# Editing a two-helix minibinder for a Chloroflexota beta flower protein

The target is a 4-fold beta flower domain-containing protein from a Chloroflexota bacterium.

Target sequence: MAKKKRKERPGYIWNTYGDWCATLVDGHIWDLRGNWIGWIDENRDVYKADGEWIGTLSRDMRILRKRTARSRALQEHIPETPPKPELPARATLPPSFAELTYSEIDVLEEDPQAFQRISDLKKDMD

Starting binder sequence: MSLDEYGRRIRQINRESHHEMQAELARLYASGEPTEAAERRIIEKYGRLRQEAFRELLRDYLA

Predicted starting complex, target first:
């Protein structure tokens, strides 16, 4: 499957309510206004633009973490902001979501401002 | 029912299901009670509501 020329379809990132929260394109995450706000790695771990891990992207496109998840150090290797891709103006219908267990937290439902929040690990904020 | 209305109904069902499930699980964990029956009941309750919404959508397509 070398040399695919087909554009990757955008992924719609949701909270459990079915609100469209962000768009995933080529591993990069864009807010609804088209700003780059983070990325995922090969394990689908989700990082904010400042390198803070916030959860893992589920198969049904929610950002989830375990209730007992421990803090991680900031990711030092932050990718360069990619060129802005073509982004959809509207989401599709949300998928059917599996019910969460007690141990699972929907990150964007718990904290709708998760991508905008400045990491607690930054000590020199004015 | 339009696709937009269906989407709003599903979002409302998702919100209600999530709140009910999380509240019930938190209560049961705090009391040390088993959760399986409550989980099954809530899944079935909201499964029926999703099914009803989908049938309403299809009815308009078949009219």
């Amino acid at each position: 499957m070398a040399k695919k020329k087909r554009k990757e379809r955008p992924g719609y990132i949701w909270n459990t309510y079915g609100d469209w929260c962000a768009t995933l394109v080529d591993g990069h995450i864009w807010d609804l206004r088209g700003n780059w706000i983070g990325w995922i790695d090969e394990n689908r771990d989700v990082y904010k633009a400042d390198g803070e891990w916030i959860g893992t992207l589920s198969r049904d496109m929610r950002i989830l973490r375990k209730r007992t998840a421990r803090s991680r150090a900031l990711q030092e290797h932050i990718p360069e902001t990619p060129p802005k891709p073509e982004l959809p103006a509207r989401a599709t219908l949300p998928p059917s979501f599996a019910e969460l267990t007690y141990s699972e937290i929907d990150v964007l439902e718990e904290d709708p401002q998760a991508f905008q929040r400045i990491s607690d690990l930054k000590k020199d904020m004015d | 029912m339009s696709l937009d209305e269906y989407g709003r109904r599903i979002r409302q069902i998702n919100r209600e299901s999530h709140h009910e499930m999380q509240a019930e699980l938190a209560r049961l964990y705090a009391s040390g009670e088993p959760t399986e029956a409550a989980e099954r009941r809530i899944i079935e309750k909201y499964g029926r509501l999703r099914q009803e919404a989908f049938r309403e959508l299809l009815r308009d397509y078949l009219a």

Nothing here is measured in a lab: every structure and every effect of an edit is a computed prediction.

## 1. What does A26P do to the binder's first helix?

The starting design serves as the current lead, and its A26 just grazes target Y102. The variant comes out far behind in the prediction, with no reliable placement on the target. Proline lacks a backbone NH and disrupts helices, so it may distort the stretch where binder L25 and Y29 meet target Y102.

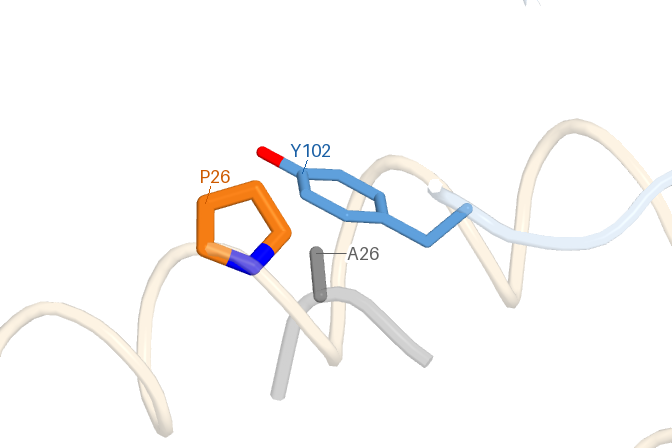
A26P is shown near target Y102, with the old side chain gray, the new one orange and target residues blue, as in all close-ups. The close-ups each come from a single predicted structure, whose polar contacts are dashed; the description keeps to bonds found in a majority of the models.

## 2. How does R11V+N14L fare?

******

• _Exercise requirements_: In the records, which lines mention the word "beta"? Copy those lines.

• _Task output_:
# Editing a two-helix minibinder for a Chloroflexota beta flower protein
The target is a 4-fold beta flower domain-containing protein from a Chloroflexota bacterium.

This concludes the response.